4 Comments

ARM-IN-ARM by Nancy Lind

photo credit: J. Cavanaugh Simpson

(“Poor Robin! Poor Robin Crusoe!” – the parrot in Defoe’s ROBINSON CRUSOE)

When I read, much later,

That the father of ROBINSON CRUSOE

Died in Ropemaker’s Alley, hiding from creditors,

I cried.

I cried like the girl I was, at 8, who first met Robinson,

And my heart leapt into my throat —

No! I argued – the spirit of Defoe demanded

Expanses, vastness, NOT that squalid little room.

 

I lived with Robinson, swam with him from the wreck

To the unmapped island, alongside the dog and cat.

He contrived the hut from odd bits of planks and palms,

And later, for a change, his own “bower” of repose.

When he first saw the famous footprint in the sand,

I gasped with fear and amazement, as Robin did.

His musket and manly outrage saved Friday from cannibals,

And the two unlikely men adopted each other, like father and son,

Like blood brothers – the first tender friendship

In the first novel in English.

Then I was reading a children’s edition that ended too soon, unforgivably,

With the rescue boat in full sail, Crusoe on deck in his goatskin clothes.

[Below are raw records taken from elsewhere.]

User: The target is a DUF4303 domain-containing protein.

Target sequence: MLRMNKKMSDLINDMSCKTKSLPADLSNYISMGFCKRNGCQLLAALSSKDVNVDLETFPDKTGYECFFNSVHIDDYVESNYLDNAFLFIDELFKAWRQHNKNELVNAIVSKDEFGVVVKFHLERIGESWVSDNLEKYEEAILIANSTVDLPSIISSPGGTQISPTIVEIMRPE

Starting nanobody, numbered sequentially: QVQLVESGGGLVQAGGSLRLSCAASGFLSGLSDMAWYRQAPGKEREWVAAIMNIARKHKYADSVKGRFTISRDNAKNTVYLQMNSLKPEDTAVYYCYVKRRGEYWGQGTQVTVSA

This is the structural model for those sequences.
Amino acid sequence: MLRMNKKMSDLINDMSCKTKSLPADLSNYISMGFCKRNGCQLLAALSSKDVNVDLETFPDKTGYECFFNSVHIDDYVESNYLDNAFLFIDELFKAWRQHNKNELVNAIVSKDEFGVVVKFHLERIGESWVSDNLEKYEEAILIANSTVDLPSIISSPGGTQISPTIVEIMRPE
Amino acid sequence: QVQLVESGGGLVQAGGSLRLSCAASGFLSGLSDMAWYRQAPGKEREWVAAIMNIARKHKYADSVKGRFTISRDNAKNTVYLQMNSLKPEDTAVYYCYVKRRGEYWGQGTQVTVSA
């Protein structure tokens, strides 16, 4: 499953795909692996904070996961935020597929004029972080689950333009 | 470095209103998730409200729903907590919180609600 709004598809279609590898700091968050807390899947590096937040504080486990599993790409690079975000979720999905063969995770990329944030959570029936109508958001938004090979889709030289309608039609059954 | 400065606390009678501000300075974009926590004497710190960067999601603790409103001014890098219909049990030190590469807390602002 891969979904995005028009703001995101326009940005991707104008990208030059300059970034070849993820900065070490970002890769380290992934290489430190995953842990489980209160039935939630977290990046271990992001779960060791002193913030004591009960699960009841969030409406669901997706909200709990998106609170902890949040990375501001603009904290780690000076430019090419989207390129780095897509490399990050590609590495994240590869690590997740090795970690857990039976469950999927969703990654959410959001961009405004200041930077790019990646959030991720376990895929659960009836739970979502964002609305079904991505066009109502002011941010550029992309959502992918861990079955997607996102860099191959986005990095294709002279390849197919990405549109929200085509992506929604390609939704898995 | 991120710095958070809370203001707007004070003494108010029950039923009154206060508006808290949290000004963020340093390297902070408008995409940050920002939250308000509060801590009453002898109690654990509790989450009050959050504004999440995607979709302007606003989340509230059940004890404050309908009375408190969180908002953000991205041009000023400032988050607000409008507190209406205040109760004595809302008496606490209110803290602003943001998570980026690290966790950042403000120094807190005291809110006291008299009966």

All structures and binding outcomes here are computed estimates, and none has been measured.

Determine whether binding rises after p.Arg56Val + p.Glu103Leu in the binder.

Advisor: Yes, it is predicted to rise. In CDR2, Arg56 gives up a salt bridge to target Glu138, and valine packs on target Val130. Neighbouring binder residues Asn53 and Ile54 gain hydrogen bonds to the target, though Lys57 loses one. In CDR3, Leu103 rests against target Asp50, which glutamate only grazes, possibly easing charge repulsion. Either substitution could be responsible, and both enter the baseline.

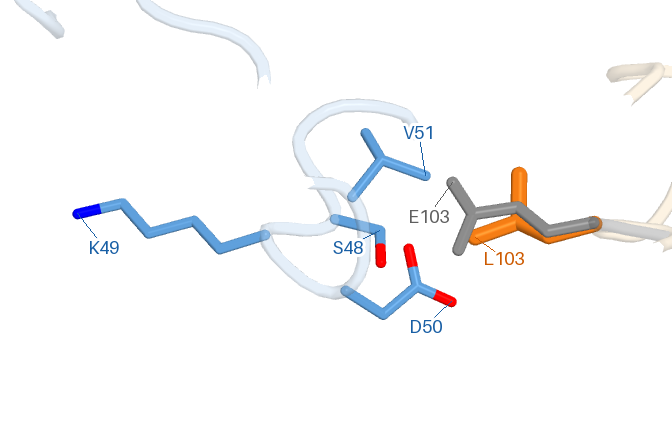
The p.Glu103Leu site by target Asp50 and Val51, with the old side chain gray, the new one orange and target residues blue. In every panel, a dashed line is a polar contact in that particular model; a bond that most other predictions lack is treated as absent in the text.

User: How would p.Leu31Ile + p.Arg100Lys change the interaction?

WHERE WAS FRIDAY?  I panicked, asked my father, my teacher,

The library ladies, the janitor, the bus driver —

Until I found a simple drawing, like any family album photo,

Showing the two friends, smiling, arm-in-arm, on the ship.

Winner, 3QR Daniel Defoe Contest.

4 comments on “ARM-IN-ARM by Nancy Lind

  1. I own the complete set of hardcovers of everything Dickins wrote, as I’m sure you do. It takes about five feet of shelf space. Haven’t read much of it yet (my recently deceased.mother did), but I plan to some year or two. I also have a piece in 34th Parallel, as well as this month’s 3QR (“The Service”). Isn’t it odd, though. Your poem is lovely.

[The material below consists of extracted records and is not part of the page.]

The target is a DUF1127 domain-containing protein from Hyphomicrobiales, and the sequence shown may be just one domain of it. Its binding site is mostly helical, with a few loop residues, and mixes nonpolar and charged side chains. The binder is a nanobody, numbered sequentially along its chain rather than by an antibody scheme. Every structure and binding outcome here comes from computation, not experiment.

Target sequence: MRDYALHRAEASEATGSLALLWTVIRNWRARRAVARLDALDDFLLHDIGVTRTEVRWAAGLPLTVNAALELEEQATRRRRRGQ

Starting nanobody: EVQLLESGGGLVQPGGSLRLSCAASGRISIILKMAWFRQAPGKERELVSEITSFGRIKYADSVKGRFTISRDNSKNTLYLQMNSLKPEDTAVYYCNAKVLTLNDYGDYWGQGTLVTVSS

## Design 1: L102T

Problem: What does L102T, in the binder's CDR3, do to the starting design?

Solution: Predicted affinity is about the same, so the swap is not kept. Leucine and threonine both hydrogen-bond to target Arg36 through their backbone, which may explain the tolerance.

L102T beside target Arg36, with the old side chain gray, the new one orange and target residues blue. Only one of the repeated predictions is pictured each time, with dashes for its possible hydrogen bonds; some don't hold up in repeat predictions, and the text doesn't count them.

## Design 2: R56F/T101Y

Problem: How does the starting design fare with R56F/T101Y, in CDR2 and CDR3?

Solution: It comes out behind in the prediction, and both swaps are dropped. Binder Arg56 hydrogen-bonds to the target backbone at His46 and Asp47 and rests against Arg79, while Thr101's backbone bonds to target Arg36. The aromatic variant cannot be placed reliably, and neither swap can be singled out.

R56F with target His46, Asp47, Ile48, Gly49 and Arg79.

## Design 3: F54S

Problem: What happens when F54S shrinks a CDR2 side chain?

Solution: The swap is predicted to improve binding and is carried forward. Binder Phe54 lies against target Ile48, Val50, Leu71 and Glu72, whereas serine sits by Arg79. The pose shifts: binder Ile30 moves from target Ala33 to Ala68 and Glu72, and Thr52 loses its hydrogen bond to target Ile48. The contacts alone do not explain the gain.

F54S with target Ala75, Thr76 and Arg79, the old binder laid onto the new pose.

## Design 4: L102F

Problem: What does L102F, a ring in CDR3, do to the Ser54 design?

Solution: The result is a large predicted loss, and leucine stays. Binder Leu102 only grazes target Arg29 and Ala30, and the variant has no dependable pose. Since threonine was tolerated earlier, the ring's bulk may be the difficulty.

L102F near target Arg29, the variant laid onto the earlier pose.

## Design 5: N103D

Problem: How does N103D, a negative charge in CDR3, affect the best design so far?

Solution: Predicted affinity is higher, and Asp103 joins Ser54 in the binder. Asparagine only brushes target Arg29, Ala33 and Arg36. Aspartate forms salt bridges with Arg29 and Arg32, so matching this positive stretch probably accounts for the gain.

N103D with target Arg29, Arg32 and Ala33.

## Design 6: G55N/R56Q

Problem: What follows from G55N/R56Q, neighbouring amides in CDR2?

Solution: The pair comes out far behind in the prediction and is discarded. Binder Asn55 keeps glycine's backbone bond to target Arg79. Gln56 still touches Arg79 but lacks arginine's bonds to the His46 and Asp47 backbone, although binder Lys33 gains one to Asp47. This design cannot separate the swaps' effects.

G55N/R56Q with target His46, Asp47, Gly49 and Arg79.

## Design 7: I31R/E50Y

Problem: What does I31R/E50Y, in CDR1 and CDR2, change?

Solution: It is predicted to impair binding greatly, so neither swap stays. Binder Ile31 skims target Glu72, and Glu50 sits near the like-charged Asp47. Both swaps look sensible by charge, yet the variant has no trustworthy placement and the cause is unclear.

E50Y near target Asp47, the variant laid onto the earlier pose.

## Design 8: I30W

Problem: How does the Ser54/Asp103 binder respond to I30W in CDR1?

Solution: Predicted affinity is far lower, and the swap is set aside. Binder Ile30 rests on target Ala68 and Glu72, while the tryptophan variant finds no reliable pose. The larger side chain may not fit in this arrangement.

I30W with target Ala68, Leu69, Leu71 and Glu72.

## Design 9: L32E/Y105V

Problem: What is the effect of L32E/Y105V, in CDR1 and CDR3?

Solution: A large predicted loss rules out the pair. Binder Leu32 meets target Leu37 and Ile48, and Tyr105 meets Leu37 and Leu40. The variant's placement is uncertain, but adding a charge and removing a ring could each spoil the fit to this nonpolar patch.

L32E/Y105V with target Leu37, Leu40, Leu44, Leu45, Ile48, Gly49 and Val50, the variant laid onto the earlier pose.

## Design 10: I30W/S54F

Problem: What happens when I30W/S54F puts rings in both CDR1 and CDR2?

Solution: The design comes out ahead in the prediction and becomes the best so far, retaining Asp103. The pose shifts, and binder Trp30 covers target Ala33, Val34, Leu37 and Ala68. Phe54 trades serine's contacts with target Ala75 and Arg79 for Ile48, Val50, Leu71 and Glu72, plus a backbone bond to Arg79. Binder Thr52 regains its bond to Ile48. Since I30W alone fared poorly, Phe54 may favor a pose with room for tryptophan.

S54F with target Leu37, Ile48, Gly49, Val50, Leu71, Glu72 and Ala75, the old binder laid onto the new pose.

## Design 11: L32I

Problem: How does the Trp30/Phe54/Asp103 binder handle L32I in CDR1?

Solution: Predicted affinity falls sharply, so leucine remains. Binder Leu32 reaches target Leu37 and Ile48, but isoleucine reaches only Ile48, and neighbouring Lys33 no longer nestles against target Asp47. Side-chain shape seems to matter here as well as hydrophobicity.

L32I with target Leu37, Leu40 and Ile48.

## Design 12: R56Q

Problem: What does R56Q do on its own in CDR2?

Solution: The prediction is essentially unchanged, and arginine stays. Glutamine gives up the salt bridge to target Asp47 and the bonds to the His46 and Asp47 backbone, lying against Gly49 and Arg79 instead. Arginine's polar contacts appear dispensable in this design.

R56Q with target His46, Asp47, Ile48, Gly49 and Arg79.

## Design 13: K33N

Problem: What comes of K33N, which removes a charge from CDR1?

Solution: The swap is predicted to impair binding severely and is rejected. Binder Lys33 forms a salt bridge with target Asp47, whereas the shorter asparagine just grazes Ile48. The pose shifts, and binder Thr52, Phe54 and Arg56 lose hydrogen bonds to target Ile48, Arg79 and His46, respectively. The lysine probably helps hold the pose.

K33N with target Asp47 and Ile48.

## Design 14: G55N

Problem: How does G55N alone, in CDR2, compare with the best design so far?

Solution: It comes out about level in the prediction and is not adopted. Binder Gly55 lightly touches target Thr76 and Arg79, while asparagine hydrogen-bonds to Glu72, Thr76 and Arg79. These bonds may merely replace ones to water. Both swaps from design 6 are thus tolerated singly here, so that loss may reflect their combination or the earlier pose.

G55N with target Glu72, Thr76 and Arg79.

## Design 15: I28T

    • Tom—Thanks so much for your kind comment. I am a Dickensian, too, and have been the founder back East of 2 branches of the International Dickens Fellowship and hope to find/found one in the Pasadena, CA area. I’ve also published several articles in the DICKENSIAN. Dickens rules!

    • Thanks so much, a kindred Dickensian is hard to find hereabouts.